* **Problem**:
Ignoring every picture, return the lines of the listing below word for word, from the line that holds "Against the template, Ile15" through the line that holds "## 6. Ile15 to Lys".

* **Raw data**:
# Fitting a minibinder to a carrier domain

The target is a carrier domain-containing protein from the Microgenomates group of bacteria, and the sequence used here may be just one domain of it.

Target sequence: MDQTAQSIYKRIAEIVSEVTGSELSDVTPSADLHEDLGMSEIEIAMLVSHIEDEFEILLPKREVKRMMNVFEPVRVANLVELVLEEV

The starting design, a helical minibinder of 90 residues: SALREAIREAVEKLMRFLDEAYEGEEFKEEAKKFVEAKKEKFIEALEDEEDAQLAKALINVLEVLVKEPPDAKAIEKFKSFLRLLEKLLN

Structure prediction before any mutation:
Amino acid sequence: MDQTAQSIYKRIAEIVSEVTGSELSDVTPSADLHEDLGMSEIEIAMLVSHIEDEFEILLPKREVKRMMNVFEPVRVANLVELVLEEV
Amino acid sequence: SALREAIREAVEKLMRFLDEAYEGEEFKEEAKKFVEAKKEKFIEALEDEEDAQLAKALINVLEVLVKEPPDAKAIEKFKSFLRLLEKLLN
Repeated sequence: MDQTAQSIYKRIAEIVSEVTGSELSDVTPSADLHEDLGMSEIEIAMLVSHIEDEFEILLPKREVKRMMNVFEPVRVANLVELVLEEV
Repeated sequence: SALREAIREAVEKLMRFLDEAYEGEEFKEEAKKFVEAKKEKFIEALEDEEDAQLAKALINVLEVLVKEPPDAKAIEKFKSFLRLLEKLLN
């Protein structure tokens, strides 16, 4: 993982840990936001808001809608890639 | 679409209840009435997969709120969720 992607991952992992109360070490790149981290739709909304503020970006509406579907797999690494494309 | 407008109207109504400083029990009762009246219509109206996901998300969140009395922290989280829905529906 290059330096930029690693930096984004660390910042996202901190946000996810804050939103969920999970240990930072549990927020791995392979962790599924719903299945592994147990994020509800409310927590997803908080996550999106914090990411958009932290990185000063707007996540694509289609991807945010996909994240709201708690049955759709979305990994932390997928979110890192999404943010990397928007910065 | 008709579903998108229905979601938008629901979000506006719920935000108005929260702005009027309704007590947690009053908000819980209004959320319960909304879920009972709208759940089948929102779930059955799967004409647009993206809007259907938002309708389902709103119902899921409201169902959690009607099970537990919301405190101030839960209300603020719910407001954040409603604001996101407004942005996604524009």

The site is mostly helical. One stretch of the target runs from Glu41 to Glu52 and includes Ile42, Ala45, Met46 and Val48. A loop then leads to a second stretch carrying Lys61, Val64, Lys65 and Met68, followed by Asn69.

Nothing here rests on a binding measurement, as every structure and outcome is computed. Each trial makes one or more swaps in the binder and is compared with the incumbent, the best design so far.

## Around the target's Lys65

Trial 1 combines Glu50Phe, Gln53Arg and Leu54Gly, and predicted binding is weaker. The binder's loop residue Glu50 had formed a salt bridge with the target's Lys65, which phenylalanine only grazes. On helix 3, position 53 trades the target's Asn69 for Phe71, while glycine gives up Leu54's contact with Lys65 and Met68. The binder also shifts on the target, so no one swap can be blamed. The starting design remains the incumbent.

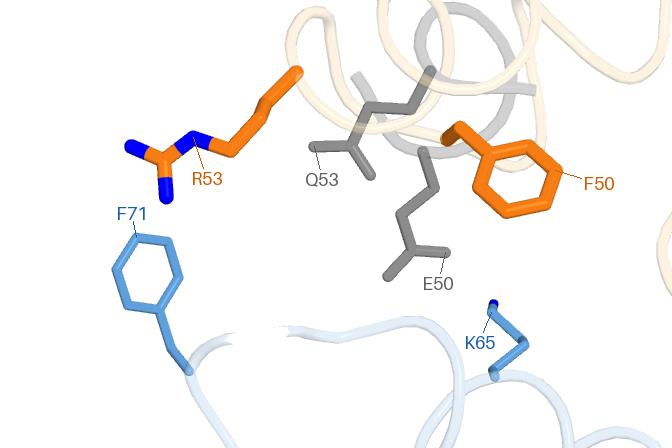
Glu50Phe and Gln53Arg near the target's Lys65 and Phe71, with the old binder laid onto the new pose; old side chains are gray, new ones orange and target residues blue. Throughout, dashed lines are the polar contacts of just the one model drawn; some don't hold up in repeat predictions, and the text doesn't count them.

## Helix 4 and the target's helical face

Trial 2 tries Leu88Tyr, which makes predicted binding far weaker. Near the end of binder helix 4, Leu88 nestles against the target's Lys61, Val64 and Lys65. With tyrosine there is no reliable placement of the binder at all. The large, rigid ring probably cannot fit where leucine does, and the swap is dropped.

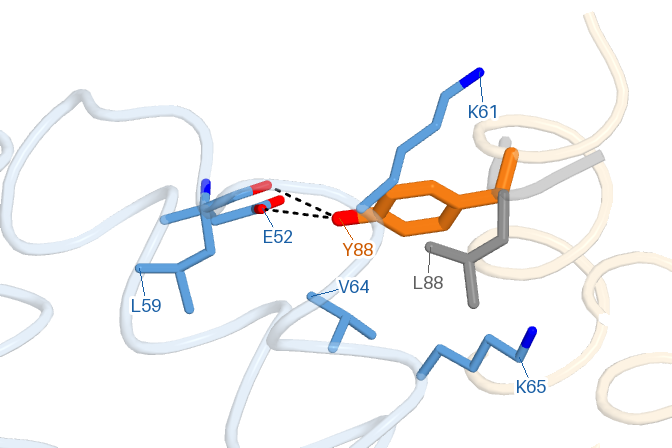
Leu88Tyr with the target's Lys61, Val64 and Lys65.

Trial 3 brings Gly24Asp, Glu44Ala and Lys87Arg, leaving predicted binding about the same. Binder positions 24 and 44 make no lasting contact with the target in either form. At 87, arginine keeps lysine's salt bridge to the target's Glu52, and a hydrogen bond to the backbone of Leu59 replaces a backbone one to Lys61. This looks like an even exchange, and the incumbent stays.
---
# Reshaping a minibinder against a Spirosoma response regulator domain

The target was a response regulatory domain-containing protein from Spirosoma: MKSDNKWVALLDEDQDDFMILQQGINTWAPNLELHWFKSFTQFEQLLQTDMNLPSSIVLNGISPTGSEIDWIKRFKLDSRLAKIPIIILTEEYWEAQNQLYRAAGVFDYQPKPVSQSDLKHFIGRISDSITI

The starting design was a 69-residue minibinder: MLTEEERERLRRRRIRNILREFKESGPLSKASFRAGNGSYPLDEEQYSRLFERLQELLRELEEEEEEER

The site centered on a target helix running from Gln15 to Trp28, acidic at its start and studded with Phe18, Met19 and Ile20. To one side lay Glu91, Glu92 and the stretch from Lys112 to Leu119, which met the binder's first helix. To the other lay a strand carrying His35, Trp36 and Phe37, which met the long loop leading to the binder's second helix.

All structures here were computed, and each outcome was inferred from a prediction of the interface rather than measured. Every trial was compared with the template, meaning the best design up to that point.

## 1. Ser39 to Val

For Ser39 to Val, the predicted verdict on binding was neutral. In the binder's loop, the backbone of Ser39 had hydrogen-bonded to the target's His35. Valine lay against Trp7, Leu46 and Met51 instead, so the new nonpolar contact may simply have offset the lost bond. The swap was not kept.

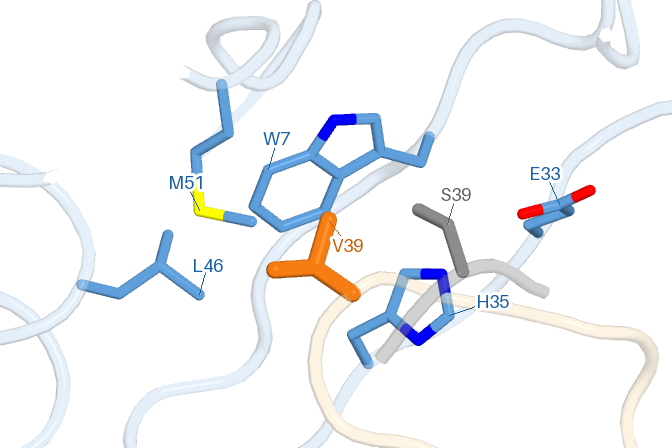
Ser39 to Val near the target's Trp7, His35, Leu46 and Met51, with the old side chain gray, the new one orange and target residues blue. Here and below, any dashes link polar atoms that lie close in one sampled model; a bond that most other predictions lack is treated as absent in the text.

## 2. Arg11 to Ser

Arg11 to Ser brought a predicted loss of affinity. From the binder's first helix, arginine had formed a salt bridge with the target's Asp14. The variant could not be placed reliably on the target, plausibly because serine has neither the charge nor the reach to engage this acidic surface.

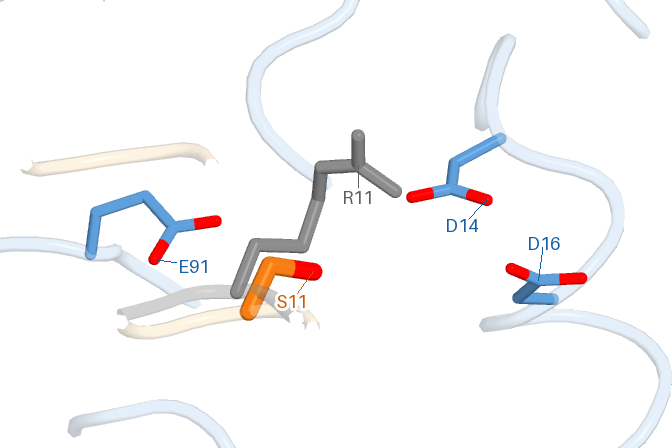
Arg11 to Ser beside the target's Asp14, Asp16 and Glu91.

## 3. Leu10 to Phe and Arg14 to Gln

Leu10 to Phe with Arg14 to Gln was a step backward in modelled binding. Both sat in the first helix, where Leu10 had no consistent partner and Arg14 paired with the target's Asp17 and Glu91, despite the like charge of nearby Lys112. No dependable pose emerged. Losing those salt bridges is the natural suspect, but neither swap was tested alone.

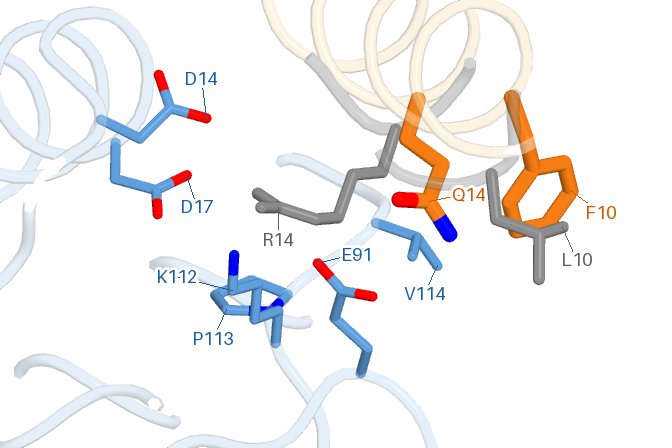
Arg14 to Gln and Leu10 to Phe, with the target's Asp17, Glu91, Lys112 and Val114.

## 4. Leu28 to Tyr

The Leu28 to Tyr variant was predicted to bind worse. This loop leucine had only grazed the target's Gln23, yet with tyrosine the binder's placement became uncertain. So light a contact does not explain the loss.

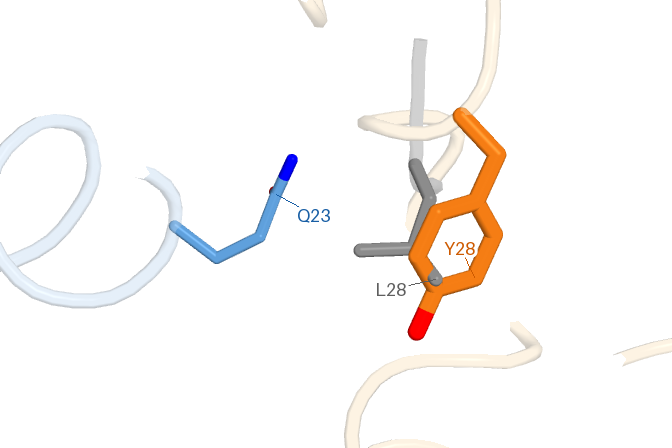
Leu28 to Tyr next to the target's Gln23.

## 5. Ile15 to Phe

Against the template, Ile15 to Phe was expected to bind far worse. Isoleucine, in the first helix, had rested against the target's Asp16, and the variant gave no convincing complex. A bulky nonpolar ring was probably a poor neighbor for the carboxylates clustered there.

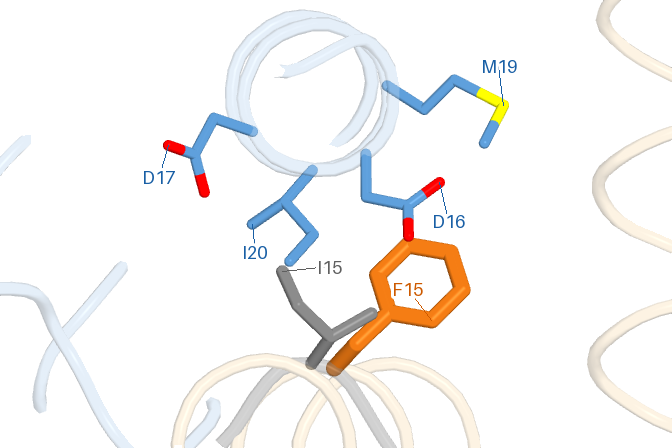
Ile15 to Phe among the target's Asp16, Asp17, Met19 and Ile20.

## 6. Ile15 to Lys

* **Response to this exercise**:
Against the template, Ile15 to Phe was expected to bind far worse. Isoleucine, in the first helix, had rested against the target's Asp16, and the variant gave no convincing complex. A bulky nonpolar ring was probably a poor neighbor for the carboxylates clustered there.

Ile15 to Phe among the target's Asp16, Asp17, Met19 and Ile20.

## 6. Ile15 to Lys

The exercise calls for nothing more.